▸ **WHAT THIS TASK INVOLVES**
Tally the lines below containing the word "beside" and give that total alone.

▸ **GIVEN DATA**
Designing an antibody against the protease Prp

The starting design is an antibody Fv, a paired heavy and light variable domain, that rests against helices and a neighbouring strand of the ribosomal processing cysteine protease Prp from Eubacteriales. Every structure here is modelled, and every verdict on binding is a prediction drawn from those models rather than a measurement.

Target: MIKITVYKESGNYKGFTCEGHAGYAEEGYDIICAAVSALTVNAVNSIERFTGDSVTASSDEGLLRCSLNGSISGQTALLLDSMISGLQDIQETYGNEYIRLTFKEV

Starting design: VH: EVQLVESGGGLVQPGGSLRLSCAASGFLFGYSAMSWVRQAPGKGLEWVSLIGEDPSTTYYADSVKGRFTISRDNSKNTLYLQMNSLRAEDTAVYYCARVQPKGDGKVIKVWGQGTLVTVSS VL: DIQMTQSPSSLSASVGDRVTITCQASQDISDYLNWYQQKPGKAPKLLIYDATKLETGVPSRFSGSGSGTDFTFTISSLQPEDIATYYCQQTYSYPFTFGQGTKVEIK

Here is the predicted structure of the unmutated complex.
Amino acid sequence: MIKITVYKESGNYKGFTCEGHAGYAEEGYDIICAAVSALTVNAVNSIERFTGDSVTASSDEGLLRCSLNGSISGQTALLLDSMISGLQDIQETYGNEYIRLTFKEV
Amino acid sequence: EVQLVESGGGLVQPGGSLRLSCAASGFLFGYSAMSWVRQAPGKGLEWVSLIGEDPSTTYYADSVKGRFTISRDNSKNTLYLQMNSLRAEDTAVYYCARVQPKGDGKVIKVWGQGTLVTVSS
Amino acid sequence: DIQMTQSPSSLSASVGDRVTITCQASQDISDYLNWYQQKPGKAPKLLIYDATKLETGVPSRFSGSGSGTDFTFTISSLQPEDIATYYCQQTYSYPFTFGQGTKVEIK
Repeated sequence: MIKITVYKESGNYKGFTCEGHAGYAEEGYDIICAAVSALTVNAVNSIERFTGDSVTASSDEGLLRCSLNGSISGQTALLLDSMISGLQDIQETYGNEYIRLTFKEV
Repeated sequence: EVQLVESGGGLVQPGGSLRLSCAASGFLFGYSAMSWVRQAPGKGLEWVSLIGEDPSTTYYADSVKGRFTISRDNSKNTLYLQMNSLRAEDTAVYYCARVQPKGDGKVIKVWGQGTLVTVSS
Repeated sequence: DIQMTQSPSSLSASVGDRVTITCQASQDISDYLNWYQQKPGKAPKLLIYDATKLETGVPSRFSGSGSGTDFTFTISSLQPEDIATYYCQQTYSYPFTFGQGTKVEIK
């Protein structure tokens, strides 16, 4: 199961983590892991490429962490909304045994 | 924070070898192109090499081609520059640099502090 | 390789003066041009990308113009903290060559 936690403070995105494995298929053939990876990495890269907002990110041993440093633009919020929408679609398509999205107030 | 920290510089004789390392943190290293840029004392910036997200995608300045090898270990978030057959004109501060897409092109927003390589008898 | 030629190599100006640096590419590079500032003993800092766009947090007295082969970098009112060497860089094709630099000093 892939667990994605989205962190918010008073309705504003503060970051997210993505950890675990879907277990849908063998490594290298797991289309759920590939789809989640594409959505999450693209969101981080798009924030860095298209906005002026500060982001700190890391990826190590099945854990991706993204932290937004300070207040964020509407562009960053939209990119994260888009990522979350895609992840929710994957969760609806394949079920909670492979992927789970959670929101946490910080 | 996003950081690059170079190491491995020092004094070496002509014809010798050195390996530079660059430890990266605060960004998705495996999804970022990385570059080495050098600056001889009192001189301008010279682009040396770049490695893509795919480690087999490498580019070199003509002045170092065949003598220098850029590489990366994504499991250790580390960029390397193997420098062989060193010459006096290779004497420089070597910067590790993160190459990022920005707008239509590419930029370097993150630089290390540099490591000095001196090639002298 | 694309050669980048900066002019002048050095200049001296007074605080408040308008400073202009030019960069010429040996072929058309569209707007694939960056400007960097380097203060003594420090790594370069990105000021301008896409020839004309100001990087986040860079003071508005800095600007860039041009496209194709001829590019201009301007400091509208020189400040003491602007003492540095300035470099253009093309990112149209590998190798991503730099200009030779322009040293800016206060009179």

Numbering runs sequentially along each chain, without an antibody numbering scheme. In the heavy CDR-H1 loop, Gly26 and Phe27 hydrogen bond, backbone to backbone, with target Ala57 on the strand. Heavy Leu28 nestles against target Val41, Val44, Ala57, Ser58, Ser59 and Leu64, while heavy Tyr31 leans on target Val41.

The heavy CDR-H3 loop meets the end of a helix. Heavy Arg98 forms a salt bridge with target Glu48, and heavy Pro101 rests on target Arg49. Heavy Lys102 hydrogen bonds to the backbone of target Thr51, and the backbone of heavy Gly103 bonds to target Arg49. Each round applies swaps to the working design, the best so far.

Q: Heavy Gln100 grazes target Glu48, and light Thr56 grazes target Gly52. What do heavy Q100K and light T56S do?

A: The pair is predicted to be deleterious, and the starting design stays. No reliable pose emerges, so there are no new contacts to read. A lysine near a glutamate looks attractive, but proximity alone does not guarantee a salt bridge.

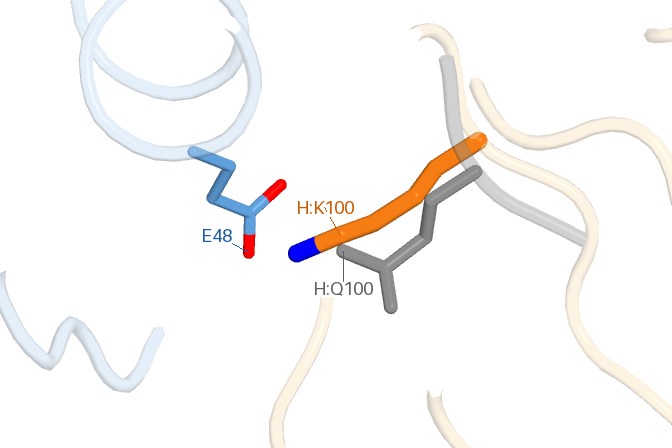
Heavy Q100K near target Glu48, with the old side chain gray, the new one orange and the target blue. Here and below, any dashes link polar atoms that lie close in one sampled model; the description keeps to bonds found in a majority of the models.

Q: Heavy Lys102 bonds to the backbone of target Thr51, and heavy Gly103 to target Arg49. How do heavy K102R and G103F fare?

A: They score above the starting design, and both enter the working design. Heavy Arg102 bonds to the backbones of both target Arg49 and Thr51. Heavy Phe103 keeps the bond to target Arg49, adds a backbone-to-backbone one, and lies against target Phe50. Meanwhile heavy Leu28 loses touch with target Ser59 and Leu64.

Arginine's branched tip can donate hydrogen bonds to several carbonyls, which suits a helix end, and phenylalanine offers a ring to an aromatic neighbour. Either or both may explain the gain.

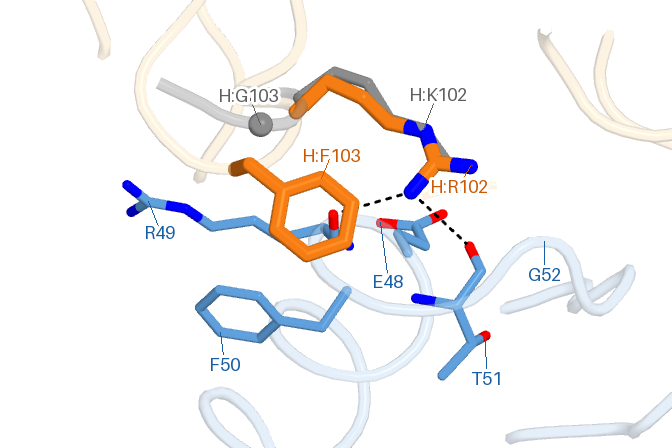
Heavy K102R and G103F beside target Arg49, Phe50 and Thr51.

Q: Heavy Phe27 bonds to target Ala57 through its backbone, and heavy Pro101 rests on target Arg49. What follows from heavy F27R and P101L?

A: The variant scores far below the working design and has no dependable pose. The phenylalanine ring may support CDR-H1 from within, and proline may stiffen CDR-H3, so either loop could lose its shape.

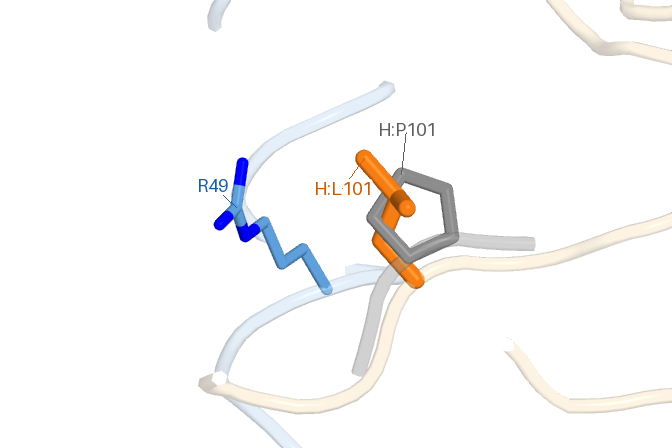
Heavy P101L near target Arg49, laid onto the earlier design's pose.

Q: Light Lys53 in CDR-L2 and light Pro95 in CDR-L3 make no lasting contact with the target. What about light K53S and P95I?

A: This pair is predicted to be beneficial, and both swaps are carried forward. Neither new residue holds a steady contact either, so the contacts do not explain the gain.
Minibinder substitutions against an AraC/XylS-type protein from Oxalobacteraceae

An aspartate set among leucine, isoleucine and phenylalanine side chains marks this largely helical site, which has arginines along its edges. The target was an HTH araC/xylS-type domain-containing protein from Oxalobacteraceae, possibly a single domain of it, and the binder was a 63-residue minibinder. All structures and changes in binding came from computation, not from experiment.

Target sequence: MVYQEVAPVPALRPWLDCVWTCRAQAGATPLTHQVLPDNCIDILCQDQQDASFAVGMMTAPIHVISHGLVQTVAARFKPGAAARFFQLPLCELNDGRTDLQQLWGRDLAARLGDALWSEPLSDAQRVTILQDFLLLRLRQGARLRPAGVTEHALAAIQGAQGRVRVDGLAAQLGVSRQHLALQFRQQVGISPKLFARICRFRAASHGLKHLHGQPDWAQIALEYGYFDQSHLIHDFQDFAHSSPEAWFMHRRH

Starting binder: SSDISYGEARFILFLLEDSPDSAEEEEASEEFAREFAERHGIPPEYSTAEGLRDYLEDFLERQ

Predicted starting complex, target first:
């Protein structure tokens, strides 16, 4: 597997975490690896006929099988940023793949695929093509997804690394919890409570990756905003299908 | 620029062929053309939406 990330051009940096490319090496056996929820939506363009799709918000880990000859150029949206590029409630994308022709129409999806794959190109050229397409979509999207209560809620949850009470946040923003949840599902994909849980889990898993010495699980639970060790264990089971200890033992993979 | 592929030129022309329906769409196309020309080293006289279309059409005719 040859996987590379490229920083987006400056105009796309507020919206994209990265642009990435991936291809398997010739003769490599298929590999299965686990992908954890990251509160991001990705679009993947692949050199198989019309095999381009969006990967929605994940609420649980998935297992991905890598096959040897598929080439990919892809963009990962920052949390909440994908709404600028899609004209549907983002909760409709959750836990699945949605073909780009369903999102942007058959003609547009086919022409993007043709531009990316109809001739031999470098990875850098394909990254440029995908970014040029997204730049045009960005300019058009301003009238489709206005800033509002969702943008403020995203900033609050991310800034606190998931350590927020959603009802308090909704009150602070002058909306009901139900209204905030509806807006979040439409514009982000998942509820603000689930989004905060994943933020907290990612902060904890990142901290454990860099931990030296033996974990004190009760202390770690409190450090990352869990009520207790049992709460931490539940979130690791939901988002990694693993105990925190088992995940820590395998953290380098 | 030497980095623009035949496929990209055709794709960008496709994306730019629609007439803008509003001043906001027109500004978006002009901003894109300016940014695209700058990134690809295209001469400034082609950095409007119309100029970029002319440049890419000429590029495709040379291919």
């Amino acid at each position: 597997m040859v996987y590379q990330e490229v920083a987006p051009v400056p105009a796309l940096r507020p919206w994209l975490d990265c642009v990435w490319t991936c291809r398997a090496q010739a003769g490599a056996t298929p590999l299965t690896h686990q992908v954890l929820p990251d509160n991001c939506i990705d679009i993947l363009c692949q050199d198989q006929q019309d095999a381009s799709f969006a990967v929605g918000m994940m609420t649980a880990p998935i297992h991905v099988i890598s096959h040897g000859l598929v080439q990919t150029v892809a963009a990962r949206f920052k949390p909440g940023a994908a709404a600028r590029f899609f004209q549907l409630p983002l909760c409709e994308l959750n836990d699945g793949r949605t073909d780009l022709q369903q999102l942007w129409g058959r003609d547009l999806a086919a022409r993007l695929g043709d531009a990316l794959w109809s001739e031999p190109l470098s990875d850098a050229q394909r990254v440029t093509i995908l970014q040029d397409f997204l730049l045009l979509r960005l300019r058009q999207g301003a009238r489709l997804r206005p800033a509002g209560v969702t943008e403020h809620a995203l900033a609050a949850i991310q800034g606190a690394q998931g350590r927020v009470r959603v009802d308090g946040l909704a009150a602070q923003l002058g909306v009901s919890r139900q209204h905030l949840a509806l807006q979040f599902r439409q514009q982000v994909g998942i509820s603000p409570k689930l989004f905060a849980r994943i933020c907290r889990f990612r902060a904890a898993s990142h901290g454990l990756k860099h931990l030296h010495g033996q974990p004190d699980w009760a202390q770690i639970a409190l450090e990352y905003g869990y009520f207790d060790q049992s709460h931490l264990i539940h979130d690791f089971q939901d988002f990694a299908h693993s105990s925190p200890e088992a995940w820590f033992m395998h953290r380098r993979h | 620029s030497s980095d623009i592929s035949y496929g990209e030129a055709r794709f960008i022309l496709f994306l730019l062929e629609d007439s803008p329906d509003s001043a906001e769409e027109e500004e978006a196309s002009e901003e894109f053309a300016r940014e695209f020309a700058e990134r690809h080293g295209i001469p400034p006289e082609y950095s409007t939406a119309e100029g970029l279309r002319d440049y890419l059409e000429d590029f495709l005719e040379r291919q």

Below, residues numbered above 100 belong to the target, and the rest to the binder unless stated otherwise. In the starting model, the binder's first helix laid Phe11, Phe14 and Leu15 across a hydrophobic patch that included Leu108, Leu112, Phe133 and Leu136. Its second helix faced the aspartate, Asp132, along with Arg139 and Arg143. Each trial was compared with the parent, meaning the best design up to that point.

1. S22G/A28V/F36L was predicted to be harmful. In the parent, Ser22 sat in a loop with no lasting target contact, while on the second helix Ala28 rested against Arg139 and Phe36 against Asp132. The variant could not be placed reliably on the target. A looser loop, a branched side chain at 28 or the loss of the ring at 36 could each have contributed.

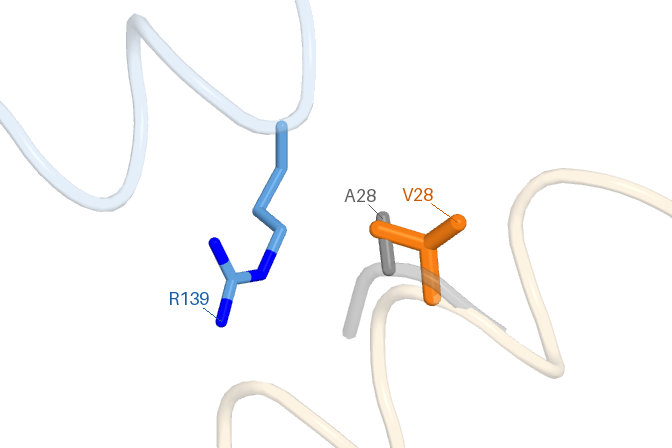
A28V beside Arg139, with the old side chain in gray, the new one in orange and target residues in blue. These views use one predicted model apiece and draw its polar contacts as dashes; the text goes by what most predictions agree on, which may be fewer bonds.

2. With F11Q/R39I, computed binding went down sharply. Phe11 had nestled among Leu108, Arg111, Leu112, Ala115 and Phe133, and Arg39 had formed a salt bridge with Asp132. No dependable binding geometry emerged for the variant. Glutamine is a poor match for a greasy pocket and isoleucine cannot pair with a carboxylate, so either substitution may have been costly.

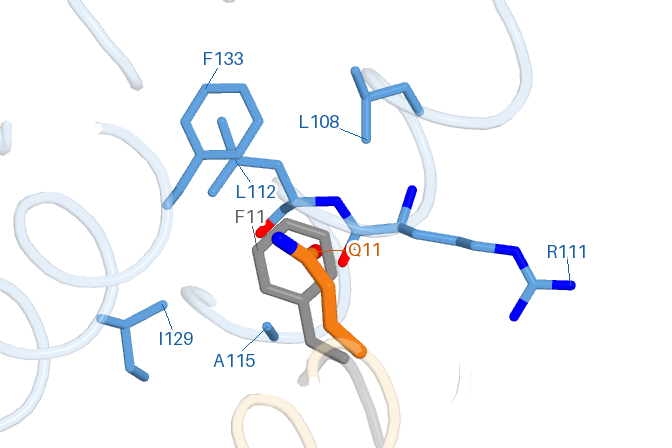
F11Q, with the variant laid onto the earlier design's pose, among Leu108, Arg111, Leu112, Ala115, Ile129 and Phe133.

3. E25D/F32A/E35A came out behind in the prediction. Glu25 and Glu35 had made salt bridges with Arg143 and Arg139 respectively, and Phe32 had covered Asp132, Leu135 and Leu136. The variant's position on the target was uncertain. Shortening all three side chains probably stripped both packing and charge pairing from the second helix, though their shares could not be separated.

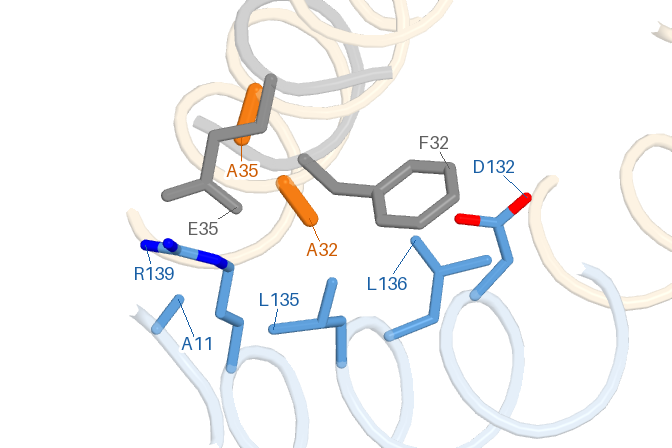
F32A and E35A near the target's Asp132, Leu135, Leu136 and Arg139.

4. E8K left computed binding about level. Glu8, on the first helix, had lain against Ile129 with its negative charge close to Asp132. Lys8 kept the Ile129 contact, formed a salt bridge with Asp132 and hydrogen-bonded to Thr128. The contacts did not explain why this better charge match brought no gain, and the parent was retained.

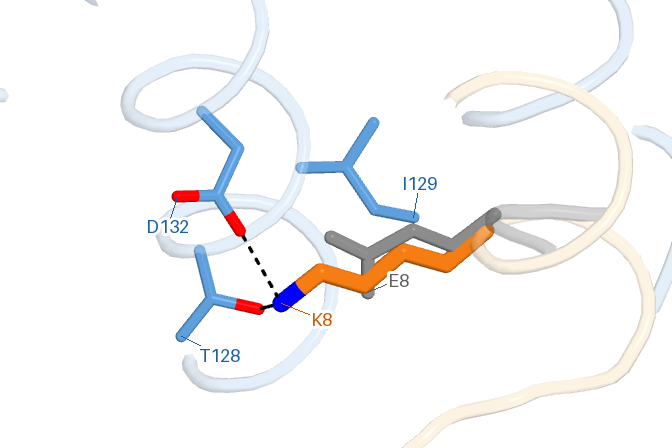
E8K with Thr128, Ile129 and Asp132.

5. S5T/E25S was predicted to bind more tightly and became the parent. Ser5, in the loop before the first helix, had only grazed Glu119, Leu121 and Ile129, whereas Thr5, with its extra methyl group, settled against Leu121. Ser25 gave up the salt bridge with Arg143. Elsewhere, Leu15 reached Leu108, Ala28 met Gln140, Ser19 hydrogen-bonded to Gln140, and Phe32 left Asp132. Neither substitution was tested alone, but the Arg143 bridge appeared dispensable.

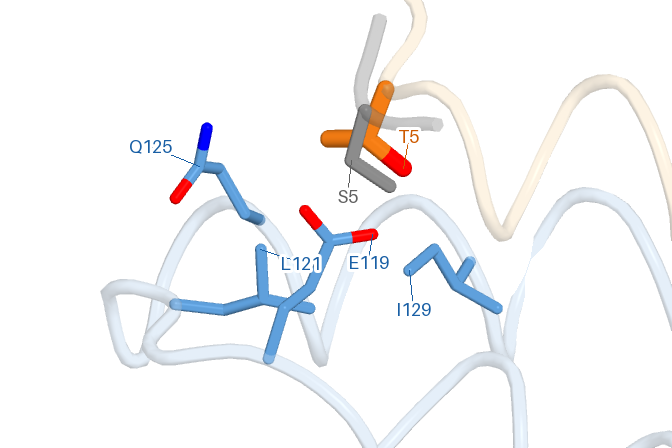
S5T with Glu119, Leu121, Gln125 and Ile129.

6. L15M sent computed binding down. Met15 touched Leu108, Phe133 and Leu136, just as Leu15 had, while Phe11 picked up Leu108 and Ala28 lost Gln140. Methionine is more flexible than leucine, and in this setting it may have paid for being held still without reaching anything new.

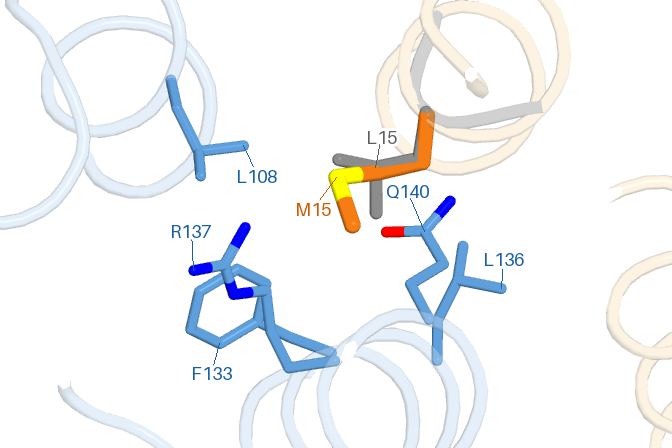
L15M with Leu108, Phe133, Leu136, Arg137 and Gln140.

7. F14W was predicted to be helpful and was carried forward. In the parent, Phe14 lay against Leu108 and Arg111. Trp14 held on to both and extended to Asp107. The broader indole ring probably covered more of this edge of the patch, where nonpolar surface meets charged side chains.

▸ **RESULT FOR THIS EXERCISE**
2